**EXERCISE DIRECTIONS**
Return, in their exact form, the lines that lie between the start of the data below and the line containing "The starting design", with both ends included.
[EXERCISE MATERIAL Boundary: Start]
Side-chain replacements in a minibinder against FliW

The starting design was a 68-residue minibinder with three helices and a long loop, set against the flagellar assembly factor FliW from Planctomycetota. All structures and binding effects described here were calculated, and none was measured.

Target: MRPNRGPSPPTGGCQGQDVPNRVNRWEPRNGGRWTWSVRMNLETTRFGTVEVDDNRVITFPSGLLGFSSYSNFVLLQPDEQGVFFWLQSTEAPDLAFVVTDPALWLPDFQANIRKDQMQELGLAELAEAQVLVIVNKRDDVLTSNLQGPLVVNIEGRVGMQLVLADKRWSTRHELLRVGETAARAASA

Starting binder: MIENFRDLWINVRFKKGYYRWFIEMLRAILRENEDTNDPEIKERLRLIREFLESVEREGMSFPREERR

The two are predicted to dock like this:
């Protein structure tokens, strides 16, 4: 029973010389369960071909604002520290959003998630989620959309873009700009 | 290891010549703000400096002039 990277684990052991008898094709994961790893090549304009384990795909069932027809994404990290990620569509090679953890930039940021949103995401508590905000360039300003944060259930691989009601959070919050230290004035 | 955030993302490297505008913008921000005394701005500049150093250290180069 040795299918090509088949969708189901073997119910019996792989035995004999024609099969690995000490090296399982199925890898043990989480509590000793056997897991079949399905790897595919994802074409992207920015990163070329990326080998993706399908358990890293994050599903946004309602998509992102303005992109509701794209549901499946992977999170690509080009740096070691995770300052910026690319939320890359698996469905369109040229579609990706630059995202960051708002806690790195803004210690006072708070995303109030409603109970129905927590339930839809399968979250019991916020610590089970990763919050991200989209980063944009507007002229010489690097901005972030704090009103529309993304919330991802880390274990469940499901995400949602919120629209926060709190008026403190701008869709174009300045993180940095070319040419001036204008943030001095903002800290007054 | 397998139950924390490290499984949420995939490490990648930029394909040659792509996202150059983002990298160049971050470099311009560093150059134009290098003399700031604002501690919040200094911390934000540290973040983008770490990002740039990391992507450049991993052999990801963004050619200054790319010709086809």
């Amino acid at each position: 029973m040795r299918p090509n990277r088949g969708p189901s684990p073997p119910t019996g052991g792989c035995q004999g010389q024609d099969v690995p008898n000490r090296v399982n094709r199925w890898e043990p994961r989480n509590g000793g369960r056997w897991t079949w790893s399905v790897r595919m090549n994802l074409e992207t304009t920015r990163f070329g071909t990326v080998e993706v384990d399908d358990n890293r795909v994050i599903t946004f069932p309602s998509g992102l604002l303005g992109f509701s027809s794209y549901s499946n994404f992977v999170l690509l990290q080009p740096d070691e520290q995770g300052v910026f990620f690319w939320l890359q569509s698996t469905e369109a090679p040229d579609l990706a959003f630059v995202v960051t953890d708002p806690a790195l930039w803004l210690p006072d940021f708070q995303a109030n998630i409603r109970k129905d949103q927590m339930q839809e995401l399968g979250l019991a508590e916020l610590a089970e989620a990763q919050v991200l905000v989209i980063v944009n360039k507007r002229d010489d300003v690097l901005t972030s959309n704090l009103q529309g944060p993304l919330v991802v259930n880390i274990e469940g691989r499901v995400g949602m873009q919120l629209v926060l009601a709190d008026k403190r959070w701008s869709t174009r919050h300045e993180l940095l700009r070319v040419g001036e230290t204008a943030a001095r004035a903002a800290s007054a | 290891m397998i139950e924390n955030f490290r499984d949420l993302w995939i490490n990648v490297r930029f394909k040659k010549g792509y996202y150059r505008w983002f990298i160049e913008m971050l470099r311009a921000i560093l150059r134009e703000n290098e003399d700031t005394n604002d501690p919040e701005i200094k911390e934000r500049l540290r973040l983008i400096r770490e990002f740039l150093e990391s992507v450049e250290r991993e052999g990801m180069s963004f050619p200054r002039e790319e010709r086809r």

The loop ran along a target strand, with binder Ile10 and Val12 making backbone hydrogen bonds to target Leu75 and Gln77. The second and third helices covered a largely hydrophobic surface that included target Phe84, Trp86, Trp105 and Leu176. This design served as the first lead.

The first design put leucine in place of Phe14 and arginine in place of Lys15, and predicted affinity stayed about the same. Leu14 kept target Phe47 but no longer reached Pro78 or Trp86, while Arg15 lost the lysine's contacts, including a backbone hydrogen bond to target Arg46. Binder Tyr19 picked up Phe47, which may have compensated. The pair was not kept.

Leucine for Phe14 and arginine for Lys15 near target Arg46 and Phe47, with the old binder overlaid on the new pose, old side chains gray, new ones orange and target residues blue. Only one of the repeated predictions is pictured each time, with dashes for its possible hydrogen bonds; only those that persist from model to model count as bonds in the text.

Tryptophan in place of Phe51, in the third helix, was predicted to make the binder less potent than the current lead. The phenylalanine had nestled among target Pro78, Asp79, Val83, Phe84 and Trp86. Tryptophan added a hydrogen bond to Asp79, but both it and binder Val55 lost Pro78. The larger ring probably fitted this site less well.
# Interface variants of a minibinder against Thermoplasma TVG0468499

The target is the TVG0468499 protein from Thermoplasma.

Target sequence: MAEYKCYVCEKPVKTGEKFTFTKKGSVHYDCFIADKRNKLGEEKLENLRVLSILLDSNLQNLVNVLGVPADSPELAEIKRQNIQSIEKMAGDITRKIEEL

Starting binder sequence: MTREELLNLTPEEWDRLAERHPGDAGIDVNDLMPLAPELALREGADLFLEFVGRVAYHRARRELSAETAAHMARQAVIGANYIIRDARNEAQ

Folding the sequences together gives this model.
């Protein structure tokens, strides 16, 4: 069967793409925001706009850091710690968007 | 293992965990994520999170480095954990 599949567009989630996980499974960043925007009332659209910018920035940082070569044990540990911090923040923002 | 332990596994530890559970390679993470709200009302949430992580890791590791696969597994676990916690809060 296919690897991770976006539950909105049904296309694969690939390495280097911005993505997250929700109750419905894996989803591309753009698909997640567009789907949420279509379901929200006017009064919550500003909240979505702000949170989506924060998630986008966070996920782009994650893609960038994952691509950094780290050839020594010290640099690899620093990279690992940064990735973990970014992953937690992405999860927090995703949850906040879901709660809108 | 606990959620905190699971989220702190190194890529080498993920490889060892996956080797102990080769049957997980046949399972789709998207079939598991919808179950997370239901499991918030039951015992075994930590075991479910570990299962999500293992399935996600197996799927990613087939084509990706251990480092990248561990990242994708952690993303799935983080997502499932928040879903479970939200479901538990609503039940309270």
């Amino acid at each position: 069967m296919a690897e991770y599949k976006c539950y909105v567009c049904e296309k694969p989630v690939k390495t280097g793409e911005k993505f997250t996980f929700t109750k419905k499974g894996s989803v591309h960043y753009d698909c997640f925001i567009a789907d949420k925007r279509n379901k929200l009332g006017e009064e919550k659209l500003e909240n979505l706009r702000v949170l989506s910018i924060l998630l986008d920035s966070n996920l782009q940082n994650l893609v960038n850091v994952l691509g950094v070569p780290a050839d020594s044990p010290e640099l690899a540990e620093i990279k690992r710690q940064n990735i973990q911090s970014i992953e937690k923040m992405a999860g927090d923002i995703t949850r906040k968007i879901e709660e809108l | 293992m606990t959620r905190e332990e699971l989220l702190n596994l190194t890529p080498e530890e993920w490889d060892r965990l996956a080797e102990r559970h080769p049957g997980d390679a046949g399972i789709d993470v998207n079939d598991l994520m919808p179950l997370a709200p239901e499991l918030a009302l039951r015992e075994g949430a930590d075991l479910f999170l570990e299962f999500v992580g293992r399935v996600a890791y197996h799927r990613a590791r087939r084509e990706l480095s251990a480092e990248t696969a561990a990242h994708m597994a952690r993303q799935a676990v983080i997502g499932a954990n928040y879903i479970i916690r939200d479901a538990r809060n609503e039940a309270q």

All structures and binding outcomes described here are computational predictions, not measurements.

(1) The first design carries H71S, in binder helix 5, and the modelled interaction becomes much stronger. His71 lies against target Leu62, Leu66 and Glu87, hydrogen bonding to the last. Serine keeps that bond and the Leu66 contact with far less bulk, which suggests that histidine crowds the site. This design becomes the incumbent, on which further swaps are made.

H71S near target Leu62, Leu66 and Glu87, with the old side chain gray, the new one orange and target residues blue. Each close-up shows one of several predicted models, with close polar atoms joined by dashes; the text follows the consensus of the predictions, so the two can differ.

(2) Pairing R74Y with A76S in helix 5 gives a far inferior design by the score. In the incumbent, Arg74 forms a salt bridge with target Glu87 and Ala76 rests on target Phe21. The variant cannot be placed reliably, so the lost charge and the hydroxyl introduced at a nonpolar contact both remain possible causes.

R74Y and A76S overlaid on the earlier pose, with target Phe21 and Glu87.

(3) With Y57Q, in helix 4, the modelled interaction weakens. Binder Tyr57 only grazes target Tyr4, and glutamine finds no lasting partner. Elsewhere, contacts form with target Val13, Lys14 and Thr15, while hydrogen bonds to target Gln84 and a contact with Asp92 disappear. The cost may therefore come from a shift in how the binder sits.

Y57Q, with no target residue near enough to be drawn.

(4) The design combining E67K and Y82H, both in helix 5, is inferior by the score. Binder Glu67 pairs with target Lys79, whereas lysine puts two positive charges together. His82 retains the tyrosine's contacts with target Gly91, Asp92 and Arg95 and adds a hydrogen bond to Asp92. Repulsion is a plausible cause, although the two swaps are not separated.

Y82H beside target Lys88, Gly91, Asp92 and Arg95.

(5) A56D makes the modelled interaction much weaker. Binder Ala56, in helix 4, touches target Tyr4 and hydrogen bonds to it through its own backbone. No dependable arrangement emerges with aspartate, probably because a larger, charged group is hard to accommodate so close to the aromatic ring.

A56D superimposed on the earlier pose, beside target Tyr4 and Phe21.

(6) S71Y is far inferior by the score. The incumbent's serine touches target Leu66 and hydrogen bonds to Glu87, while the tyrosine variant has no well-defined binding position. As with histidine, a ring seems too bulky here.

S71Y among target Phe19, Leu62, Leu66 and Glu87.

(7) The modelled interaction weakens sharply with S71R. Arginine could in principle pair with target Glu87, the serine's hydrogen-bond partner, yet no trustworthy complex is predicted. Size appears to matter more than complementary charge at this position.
[EXERCISE MATERIAL Boundary: End]
**PROBLEM SOLUTION**
Side-chain replacements in a minibinder against FliW

The starting design was a 68-residue minibinder with three helices and a long loop, set against the flagellar assembly factor FliW from Planctomycetota. All structures and binding effects described here were calculated, and none was measured.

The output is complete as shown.